### Required action
Of the lines in the data below, write out exactly those from the one holding "In round 2, R58K+Y105P" through the one holding "R58L, overlaid on", both included.
Start of Data for processing
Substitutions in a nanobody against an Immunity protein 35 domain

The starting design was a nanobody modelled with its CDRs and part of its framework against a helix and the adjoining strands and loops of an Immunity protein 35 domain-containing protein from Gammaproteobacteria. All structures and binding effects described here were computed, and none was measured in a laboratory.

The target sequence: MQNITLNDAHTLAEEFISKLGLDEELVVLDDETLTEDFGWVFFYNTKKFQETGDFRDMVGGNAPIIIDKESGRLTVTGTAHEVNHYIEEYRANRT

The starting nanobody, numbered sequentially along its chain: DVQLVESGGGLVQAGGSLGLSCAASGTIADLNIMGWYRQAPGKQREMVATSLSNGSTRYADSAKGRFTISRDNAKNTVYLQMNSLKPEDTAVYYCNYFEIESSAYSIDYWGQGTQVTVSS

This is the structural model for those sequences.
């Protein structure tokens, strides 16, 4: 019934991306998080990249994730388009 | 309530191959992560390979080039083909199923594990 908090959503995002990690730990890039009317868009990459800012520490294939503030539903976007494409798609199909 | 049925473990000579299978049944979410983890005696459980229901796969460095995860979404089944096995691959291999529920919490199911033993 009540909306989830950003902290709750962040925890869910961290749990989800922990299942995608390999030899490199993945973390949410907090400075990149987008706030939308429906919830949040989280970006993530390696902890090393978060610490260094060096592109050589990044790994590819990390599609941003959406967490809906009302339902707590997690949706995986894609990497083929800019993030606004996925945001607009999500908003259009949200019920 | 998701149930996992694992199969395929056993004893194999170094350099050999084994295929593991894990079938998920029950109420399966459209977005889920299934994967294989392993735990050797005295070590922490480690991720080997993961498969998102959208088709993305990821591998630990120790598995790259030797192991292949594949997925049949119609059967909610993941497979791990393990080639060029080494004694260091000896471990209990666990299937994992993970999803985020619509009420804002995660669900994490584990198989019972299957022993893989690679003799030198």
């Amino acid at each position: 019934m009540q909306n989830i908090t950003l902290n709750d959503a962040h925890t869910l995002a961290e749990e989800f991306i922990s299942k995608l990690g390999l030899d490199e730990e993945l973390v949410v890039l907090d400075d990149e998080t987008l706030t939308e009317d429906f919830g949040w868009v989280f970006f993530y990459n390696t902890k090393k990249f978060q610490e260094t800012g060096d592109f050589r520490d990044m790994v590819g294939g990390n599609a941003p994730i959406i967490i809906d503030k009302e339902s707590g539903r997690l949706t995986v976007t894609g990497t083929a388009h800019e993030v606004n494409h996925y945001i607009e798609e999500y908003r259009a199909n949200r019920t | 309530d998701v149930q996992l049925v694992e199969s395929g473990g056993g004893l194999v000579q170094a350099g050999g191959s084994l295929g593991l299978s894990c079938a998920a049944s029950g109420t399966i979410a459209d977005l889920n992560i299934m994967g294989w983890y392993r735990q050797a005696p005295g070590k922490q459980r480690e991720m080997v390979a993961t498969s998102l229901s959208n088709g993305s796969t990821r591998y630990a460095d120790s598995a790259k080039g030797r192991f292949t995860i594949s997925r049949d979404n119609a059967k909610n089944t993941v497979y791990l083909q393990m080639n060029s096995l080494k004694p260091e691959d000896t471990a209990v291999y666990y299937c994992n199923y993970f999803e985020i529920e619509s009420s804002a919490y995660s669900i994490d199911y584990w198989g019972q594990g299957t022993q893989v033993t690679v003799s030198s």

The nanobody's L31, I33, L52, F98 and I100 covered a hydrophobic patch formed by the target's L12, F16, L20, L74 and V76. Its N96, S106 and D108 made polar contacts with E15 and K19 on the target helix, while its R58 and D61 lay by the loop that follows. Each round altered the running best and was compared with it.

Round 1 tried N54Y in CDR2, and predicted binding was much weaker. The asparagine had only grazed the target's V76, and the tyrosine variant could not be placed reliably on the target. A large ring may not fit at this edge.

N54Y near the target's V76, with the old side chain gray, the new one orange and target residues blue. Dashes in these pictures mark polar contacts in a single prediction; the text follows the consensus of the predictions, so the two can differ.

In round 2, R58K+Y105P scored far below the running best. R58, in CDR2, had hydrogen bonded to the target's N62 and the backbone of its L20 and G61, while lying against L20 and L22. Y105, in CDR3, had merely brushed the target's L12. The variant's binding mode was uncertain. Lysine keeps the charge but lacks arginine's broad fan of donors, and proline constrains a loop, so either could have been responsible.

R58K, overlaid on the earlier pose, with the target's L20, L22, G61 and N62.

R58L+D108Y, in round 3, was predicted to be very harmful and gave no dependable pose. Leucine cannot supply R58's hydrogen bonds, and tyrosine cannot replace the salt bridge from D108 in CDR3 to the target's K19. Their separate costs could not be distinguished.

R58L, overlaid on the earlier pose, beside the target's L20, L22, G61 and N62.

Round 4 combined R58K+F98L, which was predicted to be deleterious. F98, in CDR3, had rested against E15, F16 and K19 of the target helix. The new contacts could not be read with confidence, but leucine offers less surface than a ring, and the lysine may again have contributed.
End of Data for processing
### Completed exercise
In round 2, R58K+Y105P scored far below the running best. R58, in CDR2, had hydrogen bonded to the target's N62 and the backbone of its L20 and G61, while lying against L20 and L22. Y105, in CDR3, had merely brushed the target's L12. The variant's binding mode was uncertain. Lysine keeps the charge but lacks arginine's broad fan of donors, and proline constrains a loop, so either could have been responsible.

R58K, overlaid on the earlier pose, with the target's L20, L22, G61 and N62.

R58L+D108Y, in round 3, was predicted to be very harmful and gave no dependable pose. Leucine cannot supply R58's hydrogen bonds, and tyrosine cannot replace the salt bridge from D108 in CDR3 to the target's K19. Their separate costs could not be distinguished.

R58L, overlaid on the earlier pose, beside the target's L20, L22, G61 and N62.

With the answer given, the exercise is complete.